Campaign Post-Mortem: Learning From Your Results
Whether your campaign succeeds or falls short, analyze the data afterward.
Metrics to Track
- Conversion rate by traffic source: Which channels actually drove backers? Email, social media, PR, paid ads?
- Average pledge amount: How does it compare to your target? Did backers cluster at a certain tier?
- Backer geography: Where are your customers? This informs your retail and distribution strategy.
- Daily funding curve: When did momentum peak and dip? What caused the changes?
- Referral rate: How many backers came from other backers sharing the campaign?
These insights are more valuable than the money raised because they tell you exactly how to build your business after the campaign ends.
4Sources
- 01Regulation Crowdfunding — U.S. Securities and Exchange Commission
- 02SEC Regulation A+ — U.S. Securities and Exchange Commission
- 03Crowdfunding for Small Business — U.S. Small Business Administration
- 04SCORE Crowdfunding Guide — SCORE
Frequently Asked Questions
How much money can you raise with crowdfunding?
It depends on the model. Rewards-based campaigns on Kickstarter and Indiegogo typically raise $5,000-$500,000, though some hit millions. Equity crowdfunding under SEC Regulation CF allows raises up to $5 million from both accredited and non-accredited investors. Debt-based crowdfunding through peer-to-peer platforms usually ranges from $5,000-$500,000.
What percentage does Kickstarter take from a campaign?
Kickstarter charges 5% of total funds raised as a platform fee, plus payment processing fees of 3-5%. Other platforms have similar fee structures. For equity crowdfunding, platform fees are higher at 5-10% of the raise, and you should budget $5,000-$25,000 in legal fees for SEC compliance filings. Always factor these costs into your funding goal.
What is equity crowdfunding and how does it work?
Equity crowdfunding lets you sell actual shares in your company to both accredited and non-accredited investors through SEC-registered funding portals. Under Regulation CF, you can raise up to $5 million. You file a Form C with the SEC, conduct the raise through a registered platform, and individual investors buy shares for as little as $100-$5,000. After the raise, you must file annual reports and manage potentially hundreds of shareholders.
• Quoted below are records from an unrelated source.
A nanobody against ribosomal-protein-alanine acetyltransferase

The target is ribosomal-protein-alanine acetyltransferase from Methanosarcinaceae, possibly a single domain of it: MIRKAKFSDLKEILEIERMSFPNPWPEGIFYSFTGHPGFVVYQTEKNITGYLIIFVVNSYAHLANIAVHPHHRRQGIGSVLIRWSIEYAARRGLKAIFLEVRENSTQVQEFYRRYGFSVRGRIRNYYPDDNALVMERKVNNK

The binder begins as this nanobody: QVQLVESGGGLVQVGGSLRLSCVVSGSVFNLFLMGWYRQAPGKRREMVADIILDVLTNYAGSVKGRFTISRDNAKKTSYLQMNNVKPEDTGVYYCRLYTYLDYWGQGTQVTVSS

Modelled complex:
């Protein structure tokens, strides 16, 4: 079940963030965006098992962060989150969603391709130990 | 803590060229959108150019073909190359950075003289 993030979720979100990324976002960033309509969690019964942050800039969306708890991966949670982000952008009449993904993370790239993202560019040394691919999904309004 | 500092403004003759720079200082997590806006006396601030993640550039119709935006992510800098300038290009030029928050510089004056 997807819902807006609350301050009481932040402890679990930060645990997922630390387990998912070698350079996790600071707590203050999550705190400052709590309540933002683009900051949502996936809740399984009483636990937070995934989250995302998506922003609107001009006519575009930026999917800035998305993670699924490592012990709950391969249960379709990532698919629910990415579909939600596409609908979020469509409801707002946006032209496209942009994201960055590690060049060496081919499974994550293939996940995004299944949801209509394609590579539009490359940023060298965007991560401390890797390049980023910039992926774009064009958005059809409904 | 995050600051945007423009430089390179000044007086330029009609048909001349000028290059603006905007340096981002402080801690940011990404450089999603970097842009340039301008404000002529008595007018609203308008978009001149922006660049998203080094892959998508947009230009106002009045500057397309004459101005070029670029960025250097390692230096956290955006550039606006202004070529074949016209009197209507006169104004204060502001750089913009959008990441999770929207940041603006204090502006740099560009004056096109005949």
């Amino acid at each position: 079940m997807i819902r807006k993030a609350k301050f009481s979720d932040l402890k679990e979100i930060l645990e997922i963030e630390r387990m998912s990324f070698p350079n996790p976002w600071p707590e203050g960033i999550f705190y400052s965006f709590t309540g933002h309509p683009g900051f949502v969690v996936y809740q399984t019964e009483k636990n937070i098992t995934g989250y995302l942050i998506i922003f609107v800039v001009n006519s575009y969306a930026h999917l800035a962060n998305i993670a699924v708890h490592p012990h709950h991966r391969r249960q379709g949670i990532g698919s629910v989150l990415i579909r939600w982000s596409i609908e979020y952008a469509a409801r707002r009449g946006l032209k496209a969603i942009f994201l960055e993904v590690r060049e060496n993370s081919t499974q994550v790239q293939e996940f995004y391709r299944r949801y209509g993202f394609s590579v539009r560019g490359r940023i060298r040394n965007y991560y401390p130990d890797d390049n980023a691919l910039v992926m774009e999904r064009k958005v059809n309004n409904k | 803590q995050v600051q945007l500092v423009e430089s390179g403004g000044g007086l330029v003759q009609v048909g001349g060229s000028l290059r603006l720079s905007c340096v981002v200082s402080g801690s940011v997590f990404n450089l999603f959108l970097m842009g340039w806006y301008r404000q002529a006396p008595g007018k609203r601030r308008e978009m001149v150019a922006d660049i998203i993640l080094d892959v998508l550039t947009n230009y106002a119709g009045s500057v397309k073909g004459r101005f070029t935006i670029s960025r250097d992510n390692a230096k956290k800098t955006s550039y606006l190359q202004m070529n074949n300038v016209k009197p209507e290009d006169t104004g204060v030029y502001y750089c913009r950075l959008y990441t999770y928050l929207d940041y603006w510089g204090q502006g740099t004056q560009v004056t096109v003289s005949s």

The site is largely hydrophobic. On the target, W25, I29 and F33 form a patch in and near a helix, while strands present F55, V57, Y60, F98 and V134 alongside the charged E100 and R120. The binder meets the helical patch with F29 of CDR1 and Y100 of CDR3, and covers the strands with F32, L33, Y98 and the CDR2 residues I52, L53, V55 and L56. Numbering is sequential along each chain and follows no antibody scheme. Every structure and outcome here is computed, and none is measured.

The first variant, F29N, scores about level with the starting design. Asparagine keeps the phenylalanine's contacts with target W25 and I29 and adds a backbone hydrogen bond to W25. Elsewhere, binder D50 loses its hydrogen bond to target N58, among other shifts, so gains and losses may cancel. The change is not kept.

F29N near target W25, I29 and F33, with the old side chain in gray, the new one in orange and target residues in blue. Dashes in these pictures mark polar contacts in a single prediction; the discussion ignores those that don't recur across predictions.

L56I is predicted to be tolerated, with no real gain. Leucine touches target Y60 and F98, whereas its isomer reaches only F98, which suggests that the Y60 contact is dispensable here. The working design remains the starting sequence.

How long should a crowdfunding campaign run?
Most successful rewards campaigns run 30-35 days. Shorter campaigns create urgency, and data shows campaigns over 60 days tend to stagnate in the middle. The critical period is the first 48 hours since campaigns that reach 30% of their goal in the first two days are significantly more likely to fully fund. Plan 2-3 months of preparation before launching.
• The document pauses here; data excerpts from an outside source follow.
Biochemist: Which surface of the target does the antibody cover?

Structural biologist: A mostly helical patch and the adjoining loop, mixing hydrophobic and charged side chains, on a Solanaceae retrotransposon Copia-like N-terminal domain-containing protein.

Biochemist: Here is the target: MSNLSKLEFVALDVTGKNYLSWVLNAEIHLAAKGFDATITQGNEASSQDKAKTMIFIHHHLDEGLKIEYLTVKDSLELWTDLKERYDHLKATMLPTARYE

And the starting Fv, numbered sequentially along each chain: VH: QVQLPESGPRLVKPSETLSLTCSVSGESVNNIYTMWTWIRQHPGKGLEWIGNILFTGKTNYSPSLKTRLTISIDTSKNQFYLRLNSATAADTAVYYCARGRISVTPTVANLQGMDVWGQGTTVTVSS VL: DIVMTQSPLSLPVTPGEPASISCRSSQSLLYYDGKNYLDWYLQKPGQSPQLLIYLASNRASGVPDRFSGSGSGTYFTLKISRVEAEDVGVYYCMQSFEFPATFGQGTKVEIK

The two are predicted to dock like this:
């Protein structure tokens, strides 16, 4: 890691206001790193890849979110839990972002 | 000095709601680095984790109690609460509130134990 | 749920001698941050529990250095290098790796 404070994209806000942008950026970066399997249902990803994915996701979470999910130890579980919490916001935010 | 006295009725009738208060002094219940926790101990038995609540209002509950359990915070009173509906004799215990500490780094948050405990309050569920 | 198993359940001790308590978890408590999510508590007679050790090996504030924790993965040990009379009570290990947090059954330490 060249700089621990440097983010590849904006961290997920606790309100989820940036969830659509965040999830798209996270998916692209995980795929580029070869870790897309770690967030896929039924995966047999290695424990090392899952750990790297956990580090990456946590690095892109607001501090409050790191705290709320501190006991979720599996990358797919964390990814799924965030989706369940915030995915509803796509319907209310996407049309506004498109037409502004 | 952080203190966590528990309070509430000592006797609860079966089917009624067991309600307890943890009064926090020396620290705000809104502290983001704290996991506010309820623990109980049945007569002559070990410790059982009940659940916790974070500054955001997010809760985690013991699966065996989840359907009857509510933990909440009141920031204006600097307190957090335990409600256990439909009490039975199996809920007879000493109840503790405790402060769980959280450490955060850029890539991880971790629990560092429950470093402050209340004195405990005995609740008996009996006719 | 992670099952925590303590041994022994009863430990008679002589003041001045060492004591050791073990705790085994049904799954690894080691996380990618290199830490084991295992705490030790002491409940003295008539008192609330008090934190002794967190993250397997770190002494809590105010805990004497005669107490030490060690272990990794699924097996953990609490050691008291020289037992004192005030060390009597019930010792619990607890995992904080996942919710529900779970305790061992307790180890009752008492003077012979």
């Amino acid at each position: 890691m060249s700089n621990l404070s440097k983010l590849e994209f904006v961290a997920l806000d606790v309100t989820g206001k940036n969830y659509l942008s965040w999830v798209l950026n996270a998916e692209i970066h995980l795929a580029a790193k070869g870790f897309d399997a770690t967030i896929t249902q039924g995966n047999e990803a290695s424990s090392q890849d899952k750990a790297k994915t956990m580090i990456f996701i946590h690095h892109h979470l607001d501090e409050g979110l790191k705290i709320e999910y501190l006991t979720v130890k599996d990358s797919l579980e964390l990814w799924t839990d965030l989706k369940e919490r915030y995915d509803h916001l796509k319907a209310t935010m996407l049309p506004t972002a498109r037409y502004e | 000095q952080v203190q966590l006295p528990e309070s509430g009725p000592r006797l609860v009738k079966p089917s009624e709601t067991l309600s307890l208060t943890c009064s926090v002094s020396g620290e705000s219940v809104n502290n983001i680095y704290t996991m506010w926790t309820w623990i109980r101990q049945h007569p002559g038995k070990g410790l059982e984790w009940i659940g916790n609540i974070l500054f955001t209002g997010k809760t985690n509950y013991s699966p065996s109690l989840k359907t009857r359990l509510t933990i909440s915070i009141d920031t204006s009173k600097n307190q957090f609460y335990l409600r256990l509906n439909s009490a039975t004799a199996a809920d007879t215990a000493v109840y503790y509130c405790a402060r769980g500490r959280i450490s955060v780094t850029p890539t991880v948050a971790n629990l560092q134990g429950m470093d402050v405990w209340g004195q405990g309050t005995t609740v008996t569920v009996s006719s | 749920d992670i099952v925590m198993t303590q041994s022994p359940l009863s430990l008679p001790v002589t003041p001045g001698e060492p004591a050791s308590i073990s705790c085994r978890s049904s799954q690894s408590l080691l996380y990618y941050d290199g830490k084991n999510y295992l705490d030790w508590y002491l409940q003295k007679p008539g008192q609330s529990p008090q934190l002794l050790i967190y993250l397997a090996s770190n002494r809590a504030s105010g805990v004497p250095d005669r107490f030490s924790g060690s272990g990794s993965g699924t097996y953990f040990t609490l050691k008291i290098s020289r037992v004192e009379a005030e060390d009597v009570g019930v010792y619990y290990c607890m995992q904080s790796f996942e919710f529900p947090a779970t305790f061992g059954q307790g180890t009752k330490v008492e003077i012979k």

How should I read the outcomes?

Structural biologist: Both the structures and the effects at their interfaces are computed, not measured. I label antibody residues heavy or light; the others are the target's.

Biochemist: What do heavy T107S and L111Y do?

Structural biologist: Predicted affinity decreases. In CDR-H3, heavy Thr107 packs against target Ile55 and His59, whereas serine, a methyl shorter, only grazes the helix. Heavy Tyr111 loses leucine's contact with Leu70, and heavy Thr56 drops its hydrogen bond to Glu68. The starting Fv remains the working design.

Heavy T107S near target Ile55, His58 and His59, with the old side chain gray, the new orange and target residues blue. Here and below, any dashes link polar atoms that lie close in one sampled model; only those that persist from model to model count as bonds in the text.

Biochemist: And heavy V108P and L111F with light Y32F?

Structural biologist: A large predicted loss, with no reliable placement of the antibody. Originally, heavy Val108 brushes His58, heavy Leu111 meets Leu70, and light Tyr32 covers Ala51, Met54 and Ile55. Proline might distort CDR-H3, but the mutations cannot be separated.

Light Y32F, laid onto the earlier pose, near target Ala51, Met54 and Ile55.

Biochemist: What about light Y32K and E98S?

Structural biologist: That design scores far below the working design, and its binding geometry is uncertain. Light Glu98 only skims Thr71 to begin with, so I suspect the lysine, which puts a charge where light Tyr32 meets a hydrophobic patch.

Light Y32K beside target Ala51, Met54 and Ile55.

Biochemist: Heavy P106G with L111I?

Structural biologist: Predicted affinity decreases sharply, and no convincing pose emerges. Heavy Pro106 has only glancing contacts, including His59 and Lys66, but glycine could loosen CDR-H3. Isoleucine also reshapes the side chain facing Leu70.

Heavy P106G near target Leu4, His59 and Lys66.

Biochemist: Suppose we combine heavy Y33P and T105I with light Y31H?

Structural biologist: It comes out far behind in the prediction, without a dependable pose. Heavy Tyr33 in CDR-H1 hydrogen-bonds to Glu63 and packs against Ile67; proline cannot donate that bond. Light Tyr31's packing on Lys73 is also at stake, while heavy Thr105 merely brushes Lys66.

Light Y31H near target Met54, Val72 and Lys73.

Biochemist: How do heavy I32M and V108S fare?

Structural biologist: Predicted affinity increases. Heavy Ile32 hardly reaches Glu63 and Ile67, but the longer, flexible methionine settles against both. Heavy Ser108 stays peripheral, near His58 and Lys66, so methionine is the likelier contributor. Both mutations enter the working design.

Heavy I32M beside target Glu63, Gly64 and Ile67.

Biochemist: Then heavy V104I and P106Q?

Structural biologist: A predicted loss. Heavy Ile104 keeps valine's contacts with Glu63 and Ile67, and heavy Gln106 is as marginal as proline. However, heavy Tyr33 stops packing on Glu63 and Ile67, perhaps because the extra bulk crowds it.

Do I pay taxes on crowdfunding money?
Yes. Rewards-based crowdfunding revenue is taxable business income. Equity crowdfunding proceeds are not income since you are selling ownership, but the transaction has securities law implications. Debt-based crowdfunding creates a loan obligation, and the interest you pay may be deductible. Consult your accountant before launching any campaign to understand the tax impact.